Some 250 to 300 bodies are expected to be extracted from a shipwrecked migrant vessel whose recovery from the bottom of the Mediterranean Sea has been an unprecedented engineering feat, the Italian Navy said Thursday.
The accident of April 18, 2015 was at the time considered the worst in recent Mediterranean history. It was survived by only 28 people, who told authorities that at least another 700 were dead or missing. Only 169 bodies have so far been found.
‘The recovery of a fishing boat of this size, from a depth of about 400 metres had never been done before; it was a complex operation,’ Rear Admiral Pietro Covino said at a press conference, as quoted by the ANSA news agency.
The 25-metre vessel was located 13 months ago some 85 nautical miles (about 160 kilometers) off the coast of Libya, at a sea depth of 370 metres. Efforts to pull it out of the water started in late April and were concluded on Monday.
The wrecked vessel was towed to the Sicilian NATO naval base at Melilli, where a 150-strong team, including firemen, forensic doctors and Italian Red Cross officials, were working on extracting the bodies and collecting data that may help identify them.
Covino, who addressed the press from the naval base, said the Italian government has earmarked 9.5 million euros (10.5 million dollars) for the entire recovery operation.
In a Facebook message, Prime Minister Matteo Renzi posted some underwater pictures of the vessel and said he insisted on having it recovered. Giving a dignified burial to the dead ‘is one of the great values of our culture.’ ‘Thank you to the Italian Navy, I am proud to be Italian,’ Renzi wrote.
He also noted that the shipwreck jolted the European Union into taking more collective action on migration. However, in a grim reminder that Mediterranean sea crossings remain risky, more deaths at sea were reported Thursday by the Italian Coastguard.
The bodies of 10 women were recovered from a half-sunken dinghy off the Libyan coast, during a rescue operation ‘under adverse weather conditions,’ a statement said. Another 107 migrants were saved, it added.

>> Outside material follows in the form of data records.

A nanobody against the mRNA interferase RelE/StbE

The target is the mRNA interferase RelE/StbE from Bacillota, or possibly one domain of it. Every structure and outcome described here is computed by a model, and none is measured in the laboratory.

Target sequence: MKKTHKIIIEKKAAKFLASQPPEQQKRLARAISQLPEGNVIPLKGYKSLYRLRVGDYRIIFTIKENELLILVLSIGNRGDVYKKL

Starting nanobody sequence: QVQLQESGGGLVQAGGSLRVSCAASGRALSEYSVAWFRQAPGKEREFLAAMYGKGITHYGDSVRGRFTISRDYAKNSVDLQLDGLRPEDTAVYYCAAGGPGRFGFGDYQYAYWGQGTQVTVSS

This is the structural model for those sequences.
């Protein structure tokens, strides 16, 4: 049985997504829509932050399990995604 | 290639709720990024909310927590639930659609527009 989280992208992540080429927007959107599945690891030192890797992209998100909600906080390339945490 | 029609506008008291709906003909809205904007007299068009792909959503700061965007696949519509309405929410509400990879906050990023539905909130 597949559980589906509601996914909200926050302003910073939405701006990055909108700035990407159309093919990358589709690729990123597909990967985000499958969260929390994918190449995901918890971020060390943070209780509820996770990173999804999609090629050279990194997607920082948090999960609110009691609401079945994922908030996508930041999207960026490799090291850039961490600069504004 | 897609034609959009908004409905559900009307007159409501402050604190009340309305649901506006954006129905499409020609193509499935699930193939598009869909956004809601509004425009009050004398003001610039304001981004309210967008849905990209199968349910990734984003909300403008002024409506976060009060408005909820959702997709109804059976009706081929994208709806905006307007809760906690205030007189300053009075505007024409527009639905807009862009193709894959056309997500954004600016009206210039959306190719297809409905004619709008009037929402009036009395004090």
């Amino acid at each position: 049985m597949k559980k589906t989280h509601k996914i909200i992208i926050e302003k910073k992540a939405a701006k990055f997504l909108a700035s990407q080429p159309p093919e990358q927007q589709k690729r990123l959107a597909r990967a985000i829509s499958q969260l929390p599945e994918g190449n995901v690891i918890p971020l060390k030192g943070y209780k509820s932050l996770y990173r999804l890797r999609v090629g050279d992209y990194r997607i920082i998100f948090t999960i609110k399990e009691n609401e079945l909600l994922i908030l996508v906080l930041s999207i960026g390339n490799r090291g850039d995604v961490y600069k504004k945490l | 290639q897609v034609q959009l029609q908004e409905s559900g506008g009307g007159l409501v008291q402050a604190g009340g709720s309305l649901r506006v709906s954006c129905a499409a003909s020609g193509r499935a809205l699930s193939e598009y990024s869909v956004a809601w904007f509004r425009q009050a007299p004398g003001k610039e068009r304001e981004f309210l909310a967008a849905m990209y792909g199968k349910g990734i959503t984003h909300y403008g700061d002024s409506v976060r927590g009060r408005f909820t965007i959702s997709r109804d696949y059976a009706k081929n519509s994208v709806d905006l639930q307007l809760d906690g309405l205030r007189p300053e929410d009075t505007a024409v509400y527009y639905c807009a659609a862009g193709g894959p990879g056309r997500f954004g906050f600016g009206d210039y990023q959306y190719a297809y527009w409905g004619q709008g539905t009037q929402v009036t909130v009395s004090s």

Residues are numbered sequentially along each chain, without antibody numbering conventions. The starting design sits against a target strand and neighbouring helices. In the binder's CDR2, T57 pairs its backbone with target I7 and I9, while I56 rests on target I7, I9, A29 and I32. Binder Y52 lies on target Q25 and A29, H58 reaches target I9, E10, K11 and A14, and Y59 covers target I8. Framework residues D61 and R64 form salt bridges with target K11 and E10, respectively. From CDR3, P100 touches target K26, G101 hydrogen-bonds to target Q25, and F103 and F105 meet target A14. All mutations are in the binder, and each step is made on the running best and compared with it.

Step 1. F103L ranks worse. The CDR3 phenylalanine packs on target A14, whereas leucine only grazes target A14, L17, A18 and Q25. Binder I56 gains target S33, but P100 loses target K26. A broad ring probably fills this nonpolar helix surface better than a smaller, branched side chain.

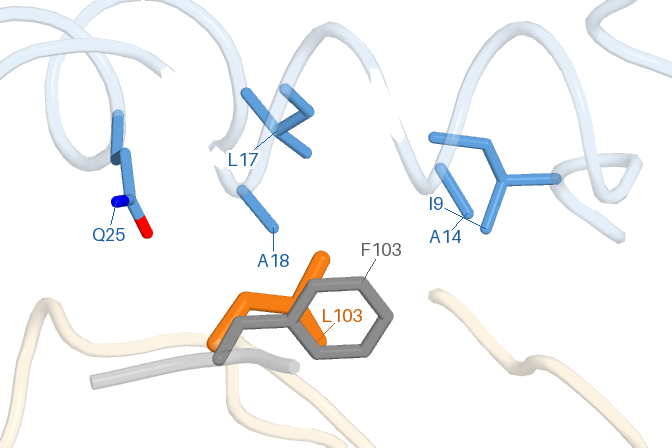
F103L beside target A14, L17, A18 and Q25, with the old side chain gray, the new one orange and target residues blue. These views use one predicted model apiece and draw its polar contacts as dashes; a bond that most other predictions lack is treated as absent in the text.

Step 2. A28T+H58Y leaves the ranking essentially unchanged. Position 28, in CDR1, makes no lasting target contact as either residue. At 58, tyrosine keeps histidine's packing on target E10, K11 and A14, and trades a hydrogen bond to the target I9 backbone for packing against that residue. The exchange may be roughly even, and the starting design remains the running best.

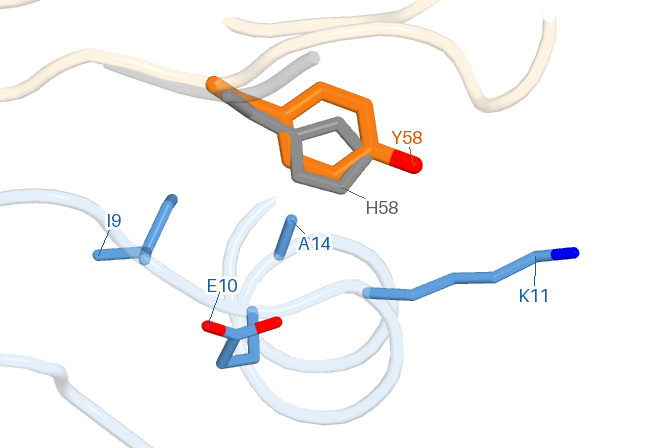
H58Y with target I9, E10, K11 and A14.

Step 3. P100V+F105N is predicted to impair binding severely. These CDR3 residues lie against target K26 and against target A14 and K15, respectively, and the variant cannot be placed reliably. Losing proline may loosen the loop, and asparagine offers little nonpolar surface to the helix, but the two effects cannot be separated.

The same Coastguard vessel intercepted a second dinghy, taking to safety all 116 passengers, and bringing to 223 the daily tally of rescued migrants.
On Wednesday, the figure was 1,288, including 51 intercepted on the Italy-Albania sea route, rather than off Libya.
Data from the International Organization for Migration (IOM), updated on Sunday, showed that nearly 230,000 migrants had arrived in Europe this year, including 159,797 in Greece and 62,752 in Italy, while 2,888 had died or gone missing in Mediterranean sea crossings.